§ ENTRIES SHOWN
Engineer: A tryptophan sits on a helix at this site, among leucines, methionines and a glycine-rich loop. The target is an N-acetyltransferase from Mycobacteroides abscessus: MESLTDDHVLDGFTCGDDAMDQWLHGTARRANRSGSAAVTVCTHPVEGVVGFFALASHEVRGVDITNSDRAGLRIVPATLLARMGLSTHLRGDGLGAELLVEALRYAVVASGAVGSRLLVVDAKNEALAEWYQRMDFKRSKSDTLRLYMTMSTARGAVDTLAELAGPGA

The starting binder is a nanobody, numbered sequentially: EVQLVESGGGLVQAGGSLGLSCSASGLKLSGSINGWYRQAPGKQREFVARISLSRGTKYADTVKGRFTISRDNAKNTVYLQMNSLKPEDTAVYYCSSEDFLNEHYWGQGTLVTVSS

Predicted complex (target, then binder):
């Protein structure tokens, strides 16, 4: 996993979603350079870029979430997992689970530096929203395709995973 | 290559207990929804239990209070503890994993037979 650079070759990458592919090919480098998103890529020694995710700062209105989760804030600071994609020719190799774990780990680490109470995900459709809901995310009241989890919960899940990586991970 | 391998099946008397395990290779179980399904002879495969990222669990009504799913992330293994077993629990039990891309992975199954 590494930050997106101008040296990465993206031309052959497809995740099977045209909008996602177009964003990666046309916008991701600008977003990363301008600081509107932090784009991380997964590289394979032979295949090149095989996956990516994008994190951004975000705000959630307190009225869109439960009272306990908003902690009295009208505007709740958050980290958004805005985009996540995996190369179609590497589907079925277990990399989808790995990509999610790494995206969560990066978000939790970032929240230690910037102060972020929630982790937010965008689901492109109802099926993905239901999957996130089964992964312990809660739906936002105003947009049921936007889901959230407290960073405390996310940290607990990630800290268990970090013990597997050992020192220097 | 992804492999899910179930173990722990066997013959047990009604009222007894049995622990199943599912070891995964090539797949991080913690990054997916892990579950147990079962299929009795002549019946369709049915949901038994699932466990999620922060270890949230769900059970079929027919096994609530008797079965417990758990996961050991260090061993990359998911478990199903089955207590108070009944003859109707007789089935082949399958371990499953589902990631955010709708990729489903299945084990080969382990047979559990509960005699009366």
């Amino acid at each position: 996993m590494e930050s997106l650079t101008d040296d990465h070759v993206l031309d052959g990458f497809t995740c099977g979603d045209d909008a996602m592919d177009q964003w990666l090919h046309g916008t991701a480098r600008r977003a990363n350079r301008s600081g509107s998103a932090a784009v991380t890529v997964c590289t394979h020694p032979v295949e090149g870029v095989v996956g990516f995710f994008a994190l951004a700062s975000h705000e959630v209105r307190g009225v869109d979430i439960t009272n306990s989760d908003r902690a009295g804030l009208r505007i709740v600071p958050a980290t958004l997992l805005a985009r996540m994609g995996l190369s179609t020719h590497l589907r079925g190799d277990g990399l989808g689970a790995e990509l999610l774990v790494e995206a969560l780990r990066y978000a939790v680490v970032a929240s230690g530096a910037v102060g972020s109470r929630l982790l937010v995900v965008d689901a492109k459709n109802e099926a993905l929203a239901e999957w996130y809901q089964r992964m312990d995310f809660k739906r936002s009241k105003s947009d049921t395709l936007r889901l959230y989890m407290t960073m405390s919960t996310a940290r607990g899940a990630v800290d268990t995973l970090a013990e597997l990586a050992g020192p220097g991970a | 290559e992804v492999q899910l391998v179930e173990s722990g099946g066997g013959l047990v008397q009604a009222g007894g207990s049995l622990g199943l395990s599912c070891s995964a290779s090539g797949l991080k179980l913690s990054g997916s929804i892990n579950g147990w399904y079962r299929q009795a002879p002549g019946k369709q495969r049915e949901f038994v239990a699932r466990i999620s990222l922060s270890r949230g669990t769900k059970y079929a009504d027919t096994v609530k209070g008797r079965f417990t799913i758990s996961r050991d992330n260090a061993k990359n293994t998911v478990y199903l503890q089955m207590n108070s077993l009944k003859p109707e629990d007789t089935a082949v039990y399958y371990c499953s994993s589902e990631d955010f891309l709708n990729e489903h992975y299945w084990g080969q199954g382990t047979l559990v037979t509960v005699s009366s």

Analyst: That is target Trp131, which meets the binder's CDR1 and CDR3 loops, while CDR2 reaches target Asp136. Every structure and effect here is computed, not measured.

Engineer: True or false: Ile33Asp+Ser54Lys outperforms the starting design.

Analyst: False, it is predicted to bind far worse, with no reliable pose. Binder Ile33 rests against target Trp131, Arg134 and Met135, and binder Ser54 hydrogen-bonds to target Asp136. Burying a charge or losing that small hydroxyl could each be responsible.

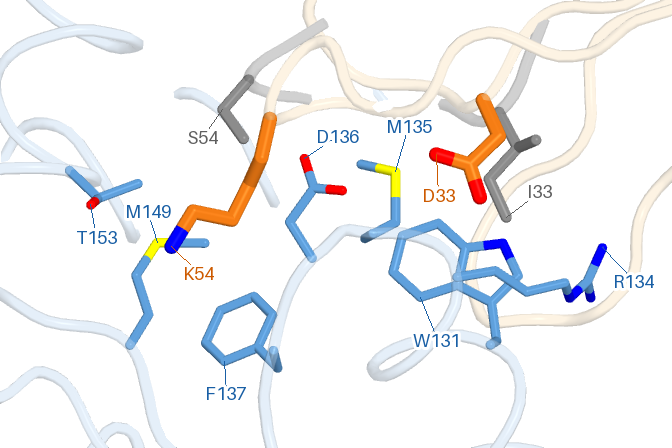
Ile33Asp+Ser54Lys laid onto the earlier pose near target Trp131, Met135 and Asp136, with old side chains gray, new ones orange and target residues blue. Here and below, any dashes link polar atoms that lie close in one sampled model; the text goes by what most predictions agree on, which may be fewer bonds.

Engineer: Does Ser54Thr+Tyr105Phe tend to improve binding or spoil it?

§ TASK TO CARRY OUT
The required output is the exact run of lines from the beginning of the records to the line with "Predicted complex (target, then", that line included.

§ TASK OUTPUT
Engineer: A tryptophan sits on a helix at this site, among leucines, methionines and a glycine-rich loop. The target is an N-acetyltransferase from Mycobacteroides abscessus: MESLTDDHVLDGFTCGDDAMDQWLHGTARRANRSGSAAVTVCTHPVEGVVGFFALASHEVRGVDITNSDRAGLRIVPATLLARMGLSTHLRGDGLGAELLVEALRYAVVASGAVGSRLLVVDAKNEALAEWYQRMDFKRSKSDTLRLYMTMSTARGAVDTLAELAGPGA

The starting binder is a nanobody, numbered sequentially: EVQLVESGGGLVQAGGSLGLSCSASGLKLSGSINGWYRQAPGKQREFVARISLSRGTKYADTVKGRFTISRDNAKNTVYLQMNSLKPEDTAVYYCSSEDFLNEHYWGQGTLVTVSS

Predicted complex (target, then binder):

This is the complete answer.